Stored items from a collection:
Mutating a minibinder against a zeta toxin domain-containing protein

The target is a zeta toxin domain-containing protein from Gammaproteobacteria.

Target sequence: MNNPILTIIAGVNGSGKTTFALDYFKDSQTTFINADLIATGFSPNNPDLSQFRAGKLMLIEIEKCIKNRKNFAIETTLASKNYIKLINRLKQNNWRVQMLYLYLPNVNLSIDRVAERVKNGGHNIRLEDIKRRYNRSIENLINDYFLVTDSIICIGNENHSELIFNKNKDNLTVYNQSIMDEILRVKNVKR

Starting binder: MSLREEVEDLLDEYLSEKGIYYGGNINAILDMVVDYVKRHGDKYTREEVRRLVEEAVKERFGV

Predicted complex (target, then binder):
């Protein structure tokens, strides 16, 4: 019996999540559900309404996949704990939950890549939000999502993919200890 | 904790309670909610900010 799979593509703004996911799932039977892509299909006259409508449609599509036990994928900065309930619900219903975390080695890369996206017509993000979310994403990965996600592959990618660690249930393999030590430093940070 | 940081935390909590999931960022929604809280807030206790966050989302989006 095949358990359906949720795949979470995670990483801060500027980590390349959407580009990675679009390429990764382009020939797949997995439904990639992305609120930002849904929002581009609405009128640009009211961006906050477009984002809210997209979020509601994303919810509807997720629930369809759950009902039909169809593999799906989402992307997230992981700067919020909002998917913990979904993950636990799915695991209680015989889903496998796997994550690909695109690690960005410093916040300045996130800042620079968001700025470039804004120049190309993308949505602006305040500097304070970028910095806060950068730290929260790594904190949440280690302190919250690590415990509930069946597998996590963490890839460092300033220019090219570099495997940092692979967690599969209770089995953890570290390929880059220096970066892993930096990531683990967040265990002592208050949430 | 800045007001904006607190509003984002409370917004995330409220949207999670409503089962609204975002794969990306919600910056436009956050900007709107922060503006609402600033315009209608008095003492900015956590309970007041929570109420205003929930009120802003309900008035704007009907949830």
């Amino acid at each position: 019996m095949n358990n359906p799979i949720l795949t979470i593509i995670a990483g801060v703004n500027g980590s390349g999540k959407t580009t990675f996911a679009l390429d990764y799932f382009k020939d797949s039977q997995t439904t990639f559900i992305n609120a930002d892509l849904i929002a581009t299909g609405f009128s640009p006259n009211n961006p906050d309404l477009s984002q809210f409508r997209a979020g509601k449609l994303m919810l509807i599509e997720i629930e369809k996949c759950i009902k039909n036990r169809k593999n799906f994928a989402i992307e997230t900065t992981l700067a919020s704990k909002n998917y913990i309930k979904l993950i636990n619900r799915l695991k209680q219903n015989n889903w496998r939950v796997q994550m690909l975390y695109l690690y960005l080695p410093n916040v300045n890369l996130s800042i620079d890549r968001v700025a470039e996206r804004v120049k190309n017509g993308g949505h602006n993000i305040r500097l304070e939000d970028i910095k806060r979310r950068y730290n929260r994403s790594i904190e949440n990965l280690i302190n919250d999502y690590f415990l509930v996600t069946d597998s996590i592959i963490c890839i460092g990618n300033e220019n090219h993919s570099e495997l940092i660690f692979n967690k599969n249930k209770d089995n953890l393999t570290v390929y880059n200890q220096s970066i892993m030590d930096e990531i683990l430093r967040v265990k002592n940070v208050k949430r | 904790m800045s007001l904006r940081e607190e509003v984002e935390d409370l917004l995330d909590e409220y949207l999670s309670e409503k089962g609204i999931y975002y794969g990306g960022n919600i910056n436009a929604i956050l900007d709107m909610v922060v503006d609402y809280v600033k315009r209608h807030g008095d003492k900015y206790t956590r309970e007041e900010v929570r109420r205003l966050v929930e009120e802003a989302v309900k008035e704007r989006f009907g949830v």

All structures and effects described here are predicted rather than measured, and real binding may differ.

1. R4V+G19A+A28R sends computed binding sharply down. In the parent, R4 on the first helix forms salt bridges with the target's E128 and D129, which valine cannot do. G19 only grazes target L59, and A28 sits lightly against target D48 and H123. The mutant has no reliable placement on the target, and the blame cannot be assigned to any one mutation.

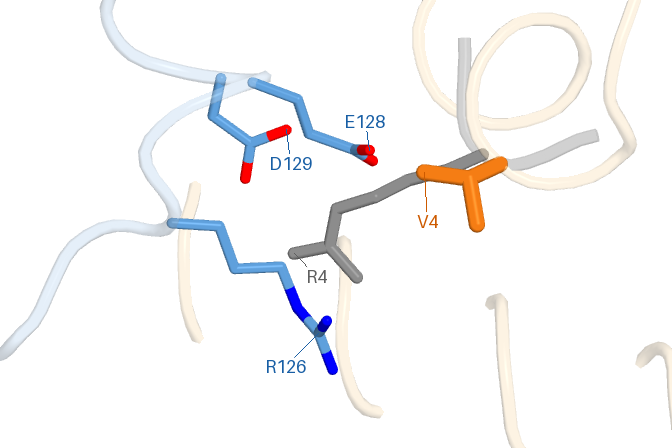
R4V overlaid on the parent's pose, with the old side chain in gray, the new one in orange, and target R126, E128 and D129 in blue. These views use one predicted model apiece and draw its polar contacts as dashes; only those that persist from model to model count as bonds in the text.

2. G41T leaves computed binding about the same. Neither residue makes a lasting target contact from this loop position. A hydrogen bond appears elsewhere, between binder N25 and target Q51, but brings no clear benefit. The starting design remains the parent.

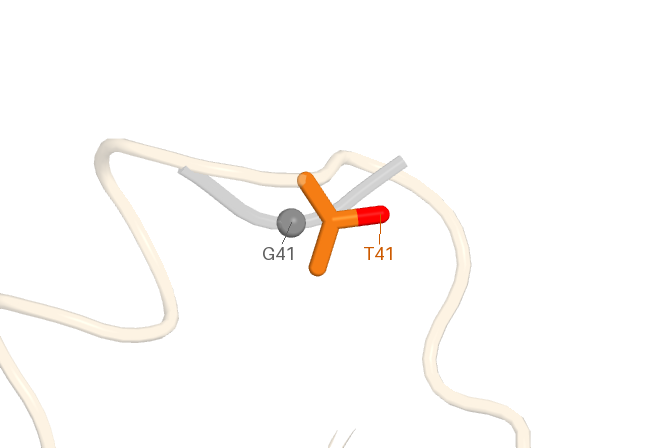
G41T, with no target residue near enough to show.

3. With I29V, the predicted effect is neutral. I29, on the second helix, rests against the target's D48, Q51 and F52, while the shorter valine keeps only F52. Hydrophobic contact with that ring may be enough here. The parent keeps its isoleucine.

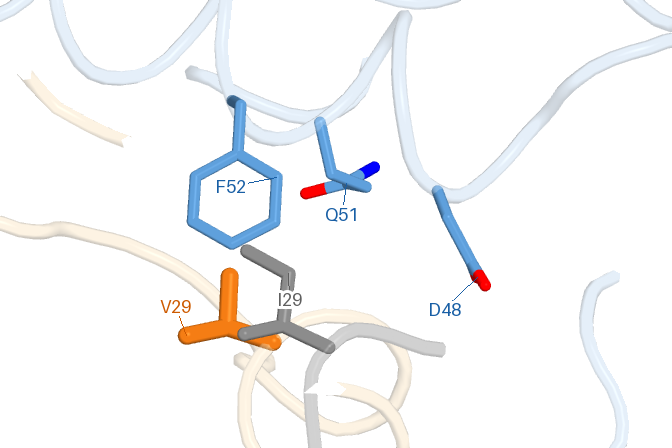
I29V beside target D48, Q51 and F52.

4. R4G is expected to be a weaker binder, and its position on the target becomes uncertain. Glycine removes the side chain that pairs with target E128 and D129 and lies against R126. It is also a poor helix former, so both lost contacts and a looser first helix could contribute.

*How to complete this task*.
A word-for-word copy of the lines above from the one with "G41T, with no" through the one with "3. With I29V, the", inclusive, is the only output wanted.

*Task solution*.
G41T, with no target residue near enough to show.

3. With I29V, the predicted effect is neutral. I29, on the second helix, rests against the target's D48, Q51 and F52, while the shorter valine keeps only F52. Hydrophobic contact with that ring may be enough here. The parent keeps its isoleucine.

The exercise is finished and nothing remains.